The second part of the Niebuhr quotation is inextricably linked to the first, because without belief in the possibility of a better life, or a better world, or just a better year, there would be no hope. We need faith not only in God but in our leaders, in our neighbors, and in ourselves. The faith and unity of the survivors of the Sandy Hook victims have borne fruit during 2013 in the form of stricter gun laws in Connecticut and other states. The Newtown families and friends established a website (sandyhookpromise.org), on which individuals can take the promise or pledge (see website). So far, over 300,000 have done so.

Ellen Goodman, long-time nationally syndicated columnist, expressed the type of faith needed in our country in a recent a few years ago. Her point was that the worst economic situation in America since the Great Depression will perhaps make more people realize what truly matters in life – and it’s not material possessions. Goodman frames the economic crisis as an opportunity for significant, long-term change in American values, and she expresses faith that it is possible.
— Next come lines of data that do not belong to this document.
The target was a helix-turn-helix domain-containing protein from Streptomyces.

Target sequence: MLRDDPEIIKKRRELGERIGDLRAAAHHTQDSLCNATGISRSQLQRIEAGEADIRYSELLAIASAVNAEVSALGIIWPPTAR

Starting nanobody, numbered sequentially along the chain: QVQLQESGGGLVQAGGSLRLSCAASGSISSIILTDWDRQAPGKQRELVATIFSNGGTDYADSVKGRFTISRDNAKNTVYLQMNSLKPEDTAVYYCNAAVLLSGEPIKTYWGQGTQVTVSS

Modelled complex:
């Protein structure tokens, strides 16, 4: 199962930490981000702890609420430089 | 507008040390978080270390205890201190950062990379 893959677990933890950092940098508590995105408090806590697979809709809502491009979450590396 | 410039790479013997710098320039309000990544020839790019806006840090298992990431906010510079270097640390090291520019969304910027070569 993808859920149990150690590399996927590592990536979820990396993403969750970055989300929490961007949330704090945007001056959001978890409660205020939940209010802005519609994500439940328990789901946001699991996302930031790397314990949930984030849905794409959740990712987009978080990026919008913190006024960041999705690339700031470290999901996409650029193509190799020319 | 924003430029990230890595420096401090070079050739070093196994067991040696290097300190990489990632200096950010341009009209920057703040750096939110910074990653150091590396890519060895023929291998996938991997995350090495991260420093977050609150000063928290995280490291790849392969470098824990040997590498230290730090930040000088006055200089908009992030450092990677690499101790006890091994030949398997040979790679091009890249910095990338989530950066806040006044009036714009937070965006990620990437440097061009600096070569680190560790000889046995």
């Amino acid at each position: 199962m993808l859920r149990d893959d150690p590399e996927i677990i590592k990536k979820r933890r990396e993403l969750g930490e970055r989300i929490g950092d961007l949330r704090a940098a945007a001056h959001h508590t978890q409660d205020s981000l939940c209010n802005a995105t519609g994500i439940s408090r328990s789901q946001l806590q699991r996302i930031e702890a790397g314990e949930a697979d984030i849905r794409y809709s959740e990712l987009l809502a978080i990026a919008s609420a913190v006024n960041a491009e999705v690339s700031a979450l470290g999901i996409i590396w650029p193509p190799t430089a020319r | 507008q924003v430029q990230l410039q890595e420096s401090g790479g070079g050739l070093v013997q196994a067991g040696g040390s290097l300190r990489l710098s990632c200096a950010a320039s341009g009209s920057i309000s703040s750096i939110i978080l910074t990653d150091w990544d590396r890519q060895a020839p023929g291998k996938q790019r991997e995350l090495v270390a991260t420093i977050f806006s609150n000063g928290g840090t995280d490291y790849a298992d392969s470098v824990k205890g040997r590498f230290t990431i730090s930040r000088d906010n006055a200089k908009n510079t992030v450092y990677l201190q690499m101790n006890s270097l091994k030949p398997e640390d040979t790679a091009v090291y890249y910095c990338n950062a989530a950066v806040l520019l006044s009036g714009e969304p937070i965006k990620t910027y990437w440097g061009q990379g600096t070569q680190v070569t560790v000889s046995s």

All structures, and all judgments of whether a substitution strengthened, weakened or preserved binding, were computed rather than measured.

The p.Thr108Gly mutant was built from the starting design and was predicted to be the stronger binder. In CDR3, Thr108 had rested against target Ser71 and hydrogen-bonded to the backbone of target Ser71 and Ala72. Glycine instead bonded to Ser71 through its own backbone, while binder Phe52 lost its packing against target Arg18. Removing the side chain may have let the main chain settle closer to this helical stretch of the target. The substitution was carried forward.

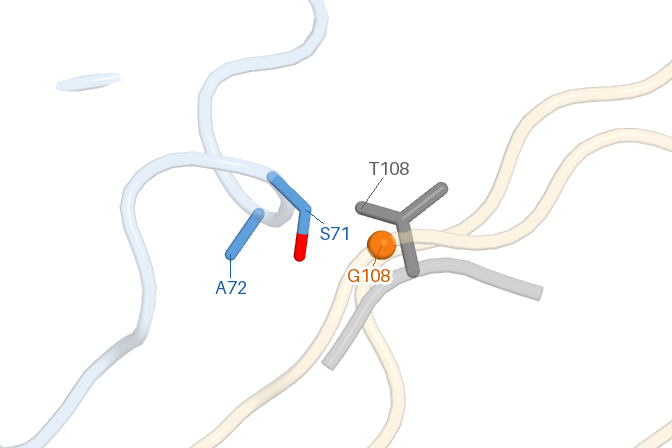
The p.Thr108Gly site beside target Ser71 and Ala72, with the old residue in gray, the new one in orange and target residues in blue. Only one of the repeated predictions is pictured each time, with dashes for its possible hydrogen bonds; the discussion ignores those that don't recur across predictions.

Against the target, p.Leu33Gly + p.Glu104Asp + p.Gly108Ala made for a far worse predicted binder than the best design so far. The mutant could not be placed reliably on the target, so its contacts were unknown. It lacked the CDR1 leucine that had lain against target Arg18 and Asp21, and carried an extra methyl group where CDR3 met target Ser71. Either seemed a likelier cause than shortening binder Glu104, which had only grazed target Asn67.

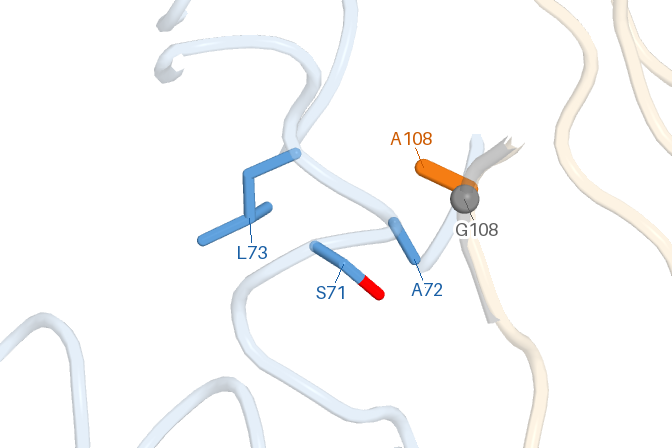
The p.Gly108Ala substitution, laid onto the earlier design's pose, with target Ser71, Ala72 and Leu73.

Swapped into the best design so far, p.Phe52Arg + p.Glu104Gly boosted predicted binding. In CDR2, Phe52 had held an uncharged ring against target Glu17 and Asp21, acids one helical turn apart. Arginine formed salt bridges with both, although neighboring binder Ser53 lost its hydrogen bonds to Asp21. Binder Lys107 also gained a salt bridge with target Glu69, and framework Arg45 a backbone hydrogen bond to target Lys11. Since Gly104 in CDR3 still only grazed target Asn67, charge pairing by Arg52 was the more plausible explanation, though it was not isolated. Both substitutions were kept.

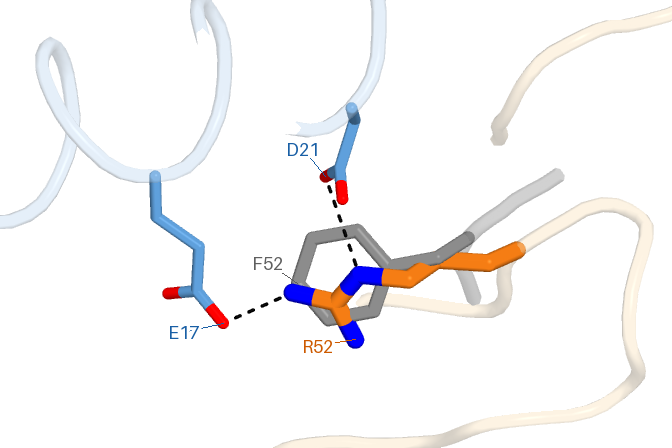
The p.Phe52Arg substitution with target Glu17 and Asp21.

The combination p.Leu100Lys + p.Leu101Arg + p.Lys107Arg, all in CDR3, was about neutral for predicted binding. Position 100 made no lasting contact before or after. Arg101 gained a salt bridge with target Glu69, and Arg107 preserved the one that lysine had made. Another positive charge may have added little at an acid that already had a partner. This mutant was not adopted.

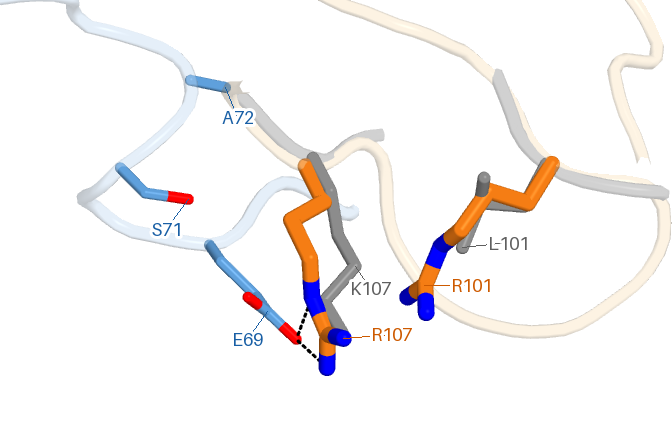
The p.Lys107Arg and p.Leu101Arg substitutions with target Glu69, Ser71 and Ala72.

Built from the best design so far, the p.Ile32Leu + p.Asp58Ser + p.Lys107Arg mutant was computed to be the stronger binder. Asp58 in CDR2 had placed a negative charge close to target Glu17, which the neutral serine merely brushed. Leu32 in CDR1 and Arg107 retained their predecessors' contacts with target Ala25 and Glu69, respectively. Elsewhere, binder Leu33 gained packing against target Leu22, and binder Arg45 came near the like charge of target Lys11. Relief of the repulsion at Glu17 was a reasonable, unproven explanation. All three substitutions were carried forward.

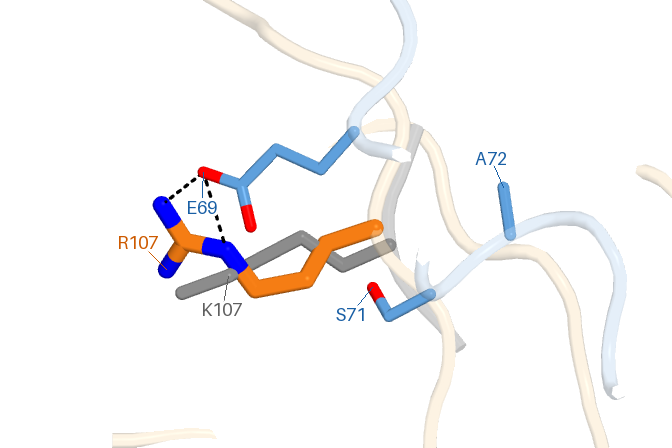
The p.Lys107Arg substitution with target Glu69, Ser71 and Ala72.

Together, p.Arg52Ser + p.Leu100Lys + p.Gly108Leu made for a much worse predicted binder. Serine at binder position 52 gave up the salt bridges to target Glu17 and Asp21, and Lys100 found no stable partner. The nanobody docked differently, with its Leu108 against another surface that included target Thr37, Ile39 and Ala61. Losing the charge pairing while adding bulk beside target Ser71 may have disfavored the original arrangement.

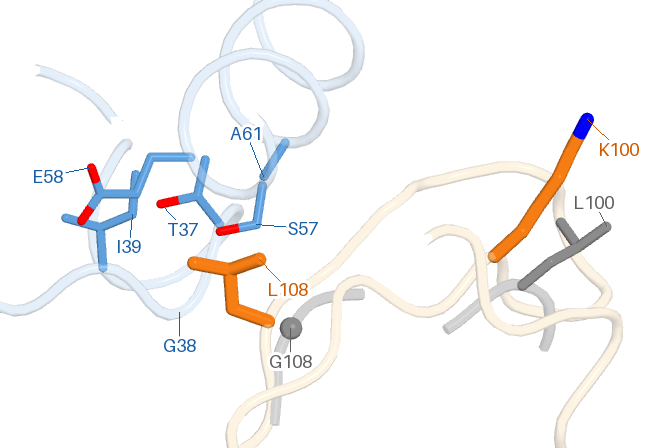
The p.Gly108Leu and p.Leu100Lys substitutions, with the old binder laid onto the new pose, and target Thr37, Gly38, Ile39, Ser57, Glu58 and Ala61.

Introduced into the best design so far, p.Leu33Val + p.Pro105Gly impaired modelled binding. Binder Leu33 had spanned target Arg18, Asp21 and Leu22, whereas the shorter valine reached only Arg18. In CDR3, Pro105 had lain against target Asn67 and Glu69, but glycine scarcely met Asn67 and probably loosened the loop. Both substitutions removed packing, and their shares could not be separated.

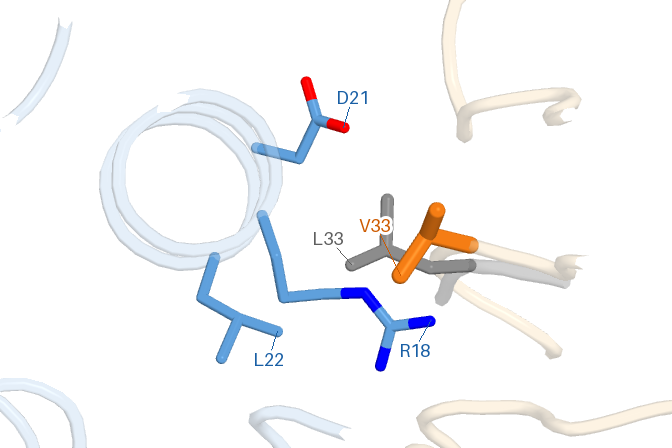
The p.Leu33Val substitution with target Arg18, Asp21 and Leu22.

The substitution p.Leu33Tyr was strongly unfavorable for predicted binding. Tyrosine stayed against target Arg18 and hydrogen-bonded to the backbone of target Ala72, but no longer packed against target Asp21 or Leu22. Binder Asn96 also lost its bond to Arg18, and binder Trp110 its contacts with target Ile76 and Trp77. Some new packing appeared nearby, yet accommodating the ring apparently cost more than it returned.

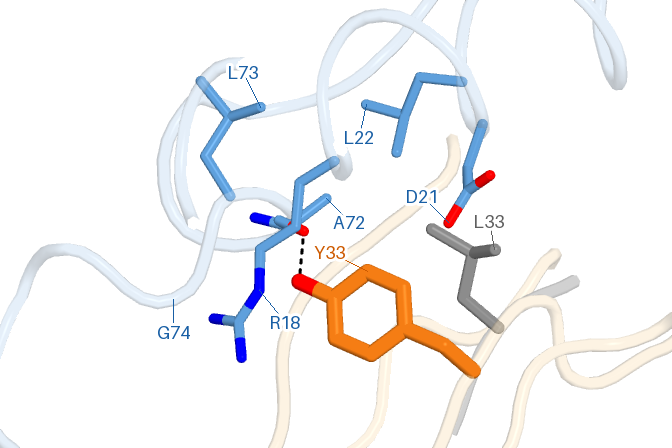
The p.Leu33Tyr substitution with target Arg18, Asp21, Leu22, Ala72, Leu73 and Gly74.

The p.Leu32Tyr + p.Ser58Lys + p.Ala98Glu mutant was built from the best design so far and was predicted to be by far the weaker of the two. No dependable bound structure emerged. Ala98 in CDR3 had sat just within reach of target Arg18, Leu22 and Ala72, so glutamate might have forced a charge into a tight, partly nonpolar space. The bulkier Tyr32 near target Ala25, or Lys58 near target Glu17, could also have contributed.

In their new book One Can Make a Difference, Ingrid Newkirk and  Jane Ratcliffe offer the essays of 54 people, some famous, most unknown, who did something significant at some point in their lives. Both the authors and the people in their essays illustrate faith in human nature that we can always do better.

 

To illustrate the third part of the Niebuhr quotation, I would offer a few examples from my own experience writing for a local newspaper. Over the course of three years, I have met, interviewed, and written about  hundreds of people -including a grief counselor for young adults who have lost a relative or close friend, a man who began an organization to help kids with special needs, a nurse who opened a clinic to provide medical care for the uninsured, a caregiver for older adults, a man who collects and distributes food each week to honor his young son who died, lay missionaries, church groups, ministers, and many others - who, with the help of a spouse, friend, relative, or co-worker, or on their own, demonstrate love for others through their vocation or their avocation. Once more, I cite the Sandy Hook families and friends demonstrating love not only for their own children but for all children in this country by working together to improve the society in which children live and grow up.